Which 10 companies received the 2021 FDA–FTC warning letters and what happened to them afterward?

1. What the official record supplied actually shows about joint FDA–FTC action

The clearest instance in the provided materials of coordinated FDA‑FTC warning letters describes six companies that were warned about illegally selling copycat food products containing delta‑8 THC; the FDA’s press release names the joint action and emphasizes public‑safety concerns tied to over 125 adverse event reports received between Jan. 1, 2021 and May 31, 2022, and it states the agencies asked those firms for written responses within 15 working days explaining how they would remediate the violations ^[1]. The FTC maintains an archive of warning letters and the FDA publishes warning letters and health‑fraud letters by year, but the specific “ten companies in 2021” figure is not documented in the supplied excerpts from those official pages ^{[2] [4] [3]}.

2. Which companies were named in the delta‑8 joint warning and why that matters

The FDA press announcement explicitly lists six recipients of the FDA–FTC warnings over delta‑8 edible products and frames the letters as enforcing the Federal Food, Drug, and Cosmetic Act because adding delta‑8 THC to conventional foods and marketing them to resemble snacks risks accidental ingestion and adverse events, particularly among children; the agencies’ public statement anchors the legal rationale and the safety data point of 125 adverse event reports in a roughly 17‑month window ^[1]. The cited materials show the agencies acting on concrete harm reports and labeling/food‑additive concerns, which is the core regulatory justification for joint FDA‑FTC consumer‑protection outreach ^{[1] [2]}.

3. What the agencies asked of recipients and the near‑term follow up recorded in the sources

The joint letters requested written plans from recipients explaining corrective actions within 15 working days — a standard timeline referenced in FDA warning‑letter practice guidance and reiterated in the press release — but the supplied reporting does not include the companies’ responses or regulatory enforcement steps taken after those initial warning letters ^{[1] [3]}. The FDA’s main warning‑letter page cautions that matters described may have changed due to subsequent interaction between the agency and recipients, which underscores that a published warning letter is often the start of a process rather than a final disposition ^[3].

4. Limits of the available reporting and alternative sources readers should check

The search results include FTC and FDA warning‑letter repositories and academic analyses that tabulate and analyze warning letters over multiple years, showing the agencies issue many such letters (hundreds annually) and that categories and outcomes vary, but those resources in the packet do not provide a corroborated list of “ten” 2021 joint FDA–FTC letters nor after‑action case closures for ten firms ^{[2] [5] [6]}. To complete the record, one must consult the contemporaneous FDA and FTC press pages and the agencies’ warning‑letter archives for calendar year 2021 and then track follow‑up correspondence or enforcement actions posted later; the supplied FDLI and academic analyses illustrate how letters are studied but do not substitute for letter‑by‑letter aftercare documentation ^{[7] [6]}.

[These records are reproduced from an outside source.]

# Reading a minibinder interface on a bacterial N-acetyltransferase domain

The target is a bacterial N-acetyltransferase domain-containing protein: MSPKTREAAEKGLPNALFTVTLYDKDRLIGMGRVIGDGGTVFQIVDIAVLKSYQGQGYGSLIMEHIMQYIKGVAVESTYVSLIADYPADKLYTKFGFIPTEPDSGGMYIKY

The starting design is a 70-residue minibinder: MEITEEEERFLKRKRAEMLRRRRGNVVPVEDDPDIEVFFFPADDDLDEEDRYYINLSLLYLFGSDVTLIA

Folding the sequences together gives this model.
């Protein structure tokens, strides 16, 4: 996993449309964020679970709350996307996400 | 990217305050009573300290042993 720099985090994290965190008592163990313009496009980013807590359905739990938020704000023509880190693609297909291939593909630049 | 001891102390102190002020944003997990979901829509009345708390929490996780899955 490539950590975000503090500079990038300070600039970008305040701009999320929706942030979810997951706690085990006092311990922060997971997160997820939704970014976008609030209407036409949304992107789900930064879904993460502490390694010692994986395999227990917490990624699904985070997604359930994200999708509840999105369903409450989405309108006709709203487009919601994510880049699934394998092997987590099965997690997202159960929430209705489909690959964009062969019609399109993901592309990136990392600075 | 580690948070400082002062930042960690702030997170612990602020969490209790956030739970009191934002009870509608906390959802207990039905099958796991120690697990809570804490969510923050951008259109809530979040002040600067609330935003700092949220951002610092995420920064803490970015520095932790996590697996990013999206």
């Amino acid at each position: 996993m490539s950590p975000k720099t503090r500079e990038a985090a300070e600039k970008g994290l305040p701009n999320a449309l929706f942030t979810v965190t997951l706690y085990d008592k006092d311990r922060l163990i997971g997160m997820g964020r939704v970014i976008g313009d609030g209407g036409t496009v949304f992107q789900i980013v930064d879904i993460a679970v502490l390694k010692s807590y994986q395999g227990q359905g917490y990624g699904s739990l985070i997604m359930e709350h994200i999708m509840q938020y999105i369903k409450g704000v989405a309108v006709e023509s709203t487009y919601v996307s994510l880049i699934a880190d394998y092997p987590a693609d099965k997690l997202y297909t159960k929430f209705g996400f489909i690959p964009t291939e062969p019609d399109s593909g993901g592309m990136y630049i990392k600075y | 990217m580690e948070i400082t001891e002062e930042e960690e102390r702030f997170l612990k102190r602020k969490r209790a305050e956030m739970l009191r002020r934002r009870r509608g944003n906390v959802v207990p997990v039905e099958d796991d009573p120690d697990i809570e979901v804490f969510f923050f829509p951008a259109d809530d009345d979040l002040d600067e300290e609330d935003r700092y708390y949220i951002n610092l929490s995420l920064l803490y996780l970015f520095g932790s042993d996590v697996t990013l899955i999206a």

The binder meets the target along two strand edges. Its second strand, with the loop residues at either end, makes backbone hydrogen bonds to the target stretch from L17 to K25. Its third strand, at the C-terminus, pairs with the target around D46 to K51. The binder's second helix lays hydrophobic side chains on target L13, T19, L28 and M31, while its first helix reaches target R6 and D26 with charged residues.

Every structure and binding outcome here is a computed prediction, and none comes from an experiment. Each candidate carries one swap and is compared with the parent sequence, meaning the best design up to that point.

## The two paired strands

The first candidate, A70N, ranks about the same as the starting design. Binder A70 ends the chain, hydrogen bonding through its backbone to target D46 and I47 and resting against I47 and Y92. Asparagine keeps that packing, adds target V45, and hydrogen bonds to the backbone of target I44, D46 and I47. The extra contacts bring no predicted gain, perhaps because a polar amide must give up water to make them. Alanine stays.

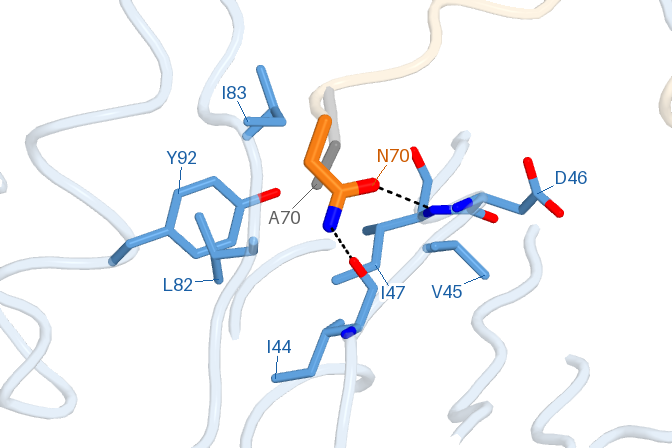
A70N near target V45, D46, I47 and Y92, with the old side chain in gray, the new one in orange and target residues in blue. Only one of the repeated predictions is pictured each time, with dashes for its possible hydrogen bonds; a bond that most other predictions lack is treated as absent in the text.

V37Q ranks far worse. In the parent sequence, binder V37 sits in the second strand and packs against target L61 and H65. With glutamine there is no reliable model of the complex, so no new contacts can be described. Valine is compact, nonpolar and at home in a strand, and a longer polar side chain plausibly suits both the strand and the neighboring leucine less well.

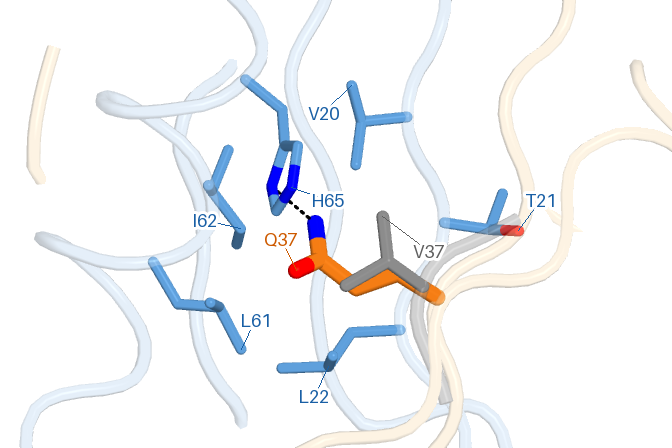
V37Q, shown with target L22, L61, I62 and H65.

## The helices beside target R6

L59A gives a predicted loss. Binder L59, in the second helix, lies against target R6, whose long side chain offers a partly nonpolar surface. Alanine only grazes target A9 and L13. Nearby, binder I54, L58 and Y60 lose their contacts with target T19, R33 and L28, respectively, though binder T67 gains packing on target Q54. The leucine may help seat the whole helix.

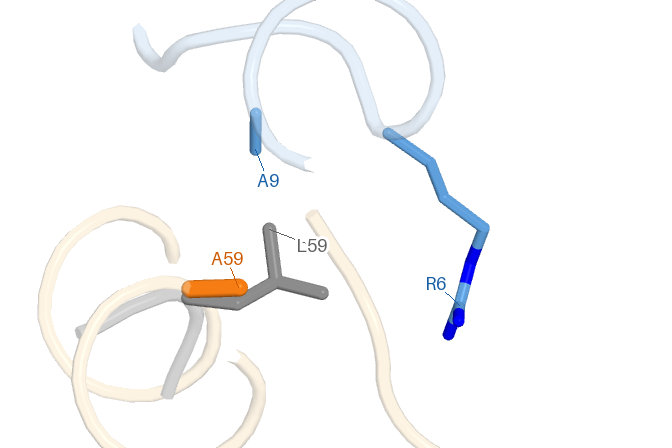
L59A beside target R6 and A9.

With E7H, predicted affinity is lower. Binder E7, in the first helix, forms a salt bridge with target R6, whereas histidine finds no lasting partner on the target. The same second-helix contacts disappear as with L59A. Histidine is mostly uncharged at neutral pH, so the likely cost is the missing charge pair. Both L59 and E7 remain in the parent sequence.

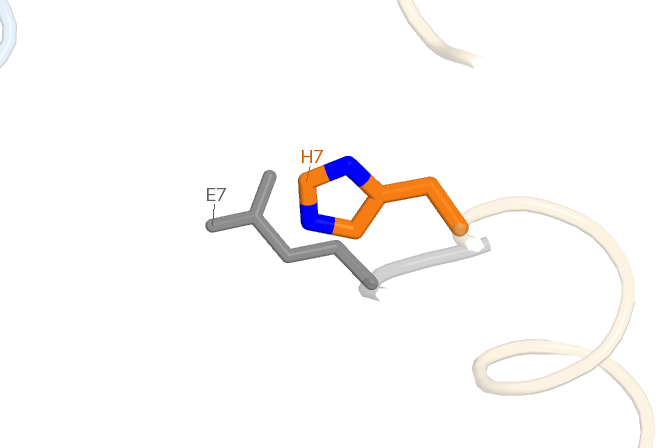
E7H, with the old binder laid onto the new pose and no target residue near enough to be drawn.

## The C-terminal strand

5. Bottom line and what remains unanswered

The provided government press release documents a 2022 joint FDA–FTC action that cited adverse events traced back into 2021 and named six companies who were warned about delta‑8 THC food products, and agency practice requires prompt written responses, but the claim that ten companies received joint FDA–FTC warning letters in 2021 is not supported by the supplied material and the files here do not show the subsequent, case‑level outcomes for ten companies; resolving that question requires reviewing the agencies’ 2021 warning‑letter archives and any later enforcement records or closure letters not included in the provided corpus ^{[1] [3]}.